Robust design optimization with mathematical programming neural networks

• Published in: Computers & structures Vol. 76; no. 4; pp. 507 - 516
• Main Authors: Gupta, Krishna C., Li, Jianmin
• Format: Journal Article
• Language: English
• Published: Elsevier Ltd 01.07.2000
• Subjects: Beam design; Lagrange multipliers; Mathematical programming; Mechanism design; Neural networks; Optimization; Beam design; Neural networks; Lagrange multipliers; Mechanism design; Optimization; Mathematical programming
• ISSN: 0045-7949; 1879-2243
• DOI: 10.1016/S0045-7949(99)00125-X

Traditional neural networks involve the training in order to design the layers and neurons and to train the network to find the weights for the neurons such that the difference between the predicted output and the practical output is minimized.

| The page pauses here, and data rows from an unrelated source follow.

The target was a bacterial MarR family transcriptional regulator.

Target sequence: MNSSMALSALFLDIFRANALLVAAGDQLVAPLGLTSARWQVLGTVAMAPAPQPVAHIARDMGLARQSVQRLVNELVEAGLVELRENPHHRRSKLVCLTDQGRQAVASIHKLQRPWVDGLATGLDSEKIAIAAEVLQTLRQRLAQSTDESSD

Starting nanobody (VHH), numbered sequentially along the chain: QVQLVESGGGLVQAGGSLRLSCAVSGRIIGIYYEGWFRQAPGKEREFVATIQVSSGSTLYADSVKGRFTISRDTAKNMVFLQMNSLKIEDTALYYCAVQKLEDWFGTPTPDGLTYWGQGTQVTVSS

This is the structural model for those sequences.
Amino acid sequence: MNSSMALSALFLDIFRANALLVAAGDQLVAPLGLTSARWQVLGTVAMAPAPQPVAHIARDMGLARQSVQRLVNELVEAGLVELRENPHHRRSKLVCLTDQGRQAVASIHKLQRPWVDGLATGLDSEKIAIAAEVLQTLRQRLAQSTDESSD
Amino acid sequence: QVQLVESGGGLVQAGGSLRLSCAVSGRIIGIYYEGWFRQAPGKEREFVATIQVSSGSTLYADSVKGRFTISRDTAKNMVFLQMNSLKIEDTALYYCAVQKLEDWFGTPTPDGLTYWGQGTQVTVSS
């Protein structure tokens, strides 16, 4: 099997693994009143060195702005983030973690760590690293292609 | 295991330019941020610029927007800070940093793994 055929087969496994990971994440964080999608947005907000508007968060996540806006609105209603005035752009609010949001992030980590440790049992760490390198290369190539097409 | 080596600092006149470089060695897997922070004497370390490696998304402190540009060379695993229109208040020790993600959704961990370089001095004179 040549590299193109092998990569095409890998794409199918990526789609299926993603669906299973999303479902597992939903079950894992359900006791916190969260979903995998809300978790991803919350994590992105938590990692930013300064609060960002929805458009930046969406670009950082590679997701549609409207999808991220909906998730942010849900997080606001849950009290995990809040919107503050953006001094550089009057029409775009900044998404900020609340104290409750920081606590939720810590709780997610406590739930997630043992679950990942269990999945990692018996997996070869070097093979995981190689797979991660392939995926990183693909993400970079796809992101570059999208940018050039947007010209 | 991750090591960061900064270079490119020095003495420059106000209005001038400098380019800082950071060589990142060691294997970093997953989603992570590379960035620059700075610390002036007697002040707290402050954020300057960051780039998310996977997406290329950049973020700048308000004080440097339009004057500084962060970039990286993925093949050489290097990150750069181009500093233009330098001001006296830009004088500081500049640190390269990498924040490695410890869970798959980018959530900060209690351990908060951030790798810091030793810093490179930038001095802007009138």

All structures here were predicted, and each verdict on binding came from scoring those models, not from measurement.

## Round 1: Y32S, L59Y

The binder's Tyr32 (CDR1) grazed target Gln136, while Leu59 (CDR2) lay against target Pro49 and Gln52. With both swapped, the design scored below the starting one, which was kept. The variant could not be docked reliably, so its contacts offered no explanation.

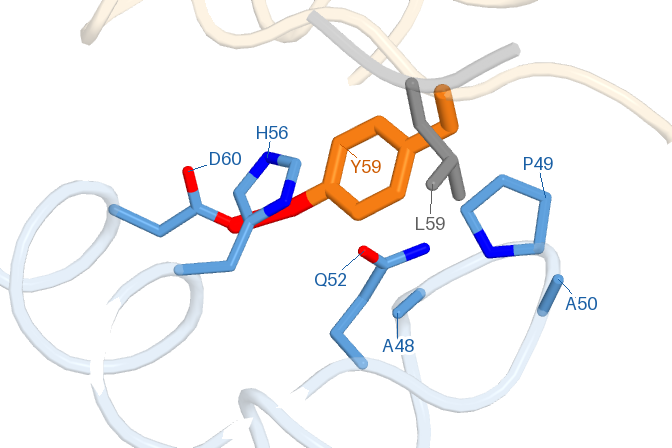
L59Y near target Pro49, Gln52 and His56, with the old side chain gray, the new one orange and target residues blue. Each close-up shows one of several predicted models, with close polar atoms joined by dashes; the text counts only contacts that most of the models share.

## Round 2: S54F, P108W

The Mathematical Programming Neural Network (MPNN), on the other hand, has a dynamic equation for solving the optimization problem, does not involve training, and therefore, it takes less amount for computations. In this paper, several MPNN models are surveyed, and new MPNN models have been developed and applied to design optimization problems in mechanical motion synthesis and structural design. The MPNN algorithms for unconstrained optimization were developed first. Then, in conjunction with the Augmented Lagrange Multiplier method, new algorithms have been developed for constrained optimization. Compared to the traditional mathematical programming methods, the MPNN algorithms are robust and can have global convergence properties. The numerical examples show that the proposed MPNN algorithms can solve highly nonlinear design optimization problems of mechanical and structural design.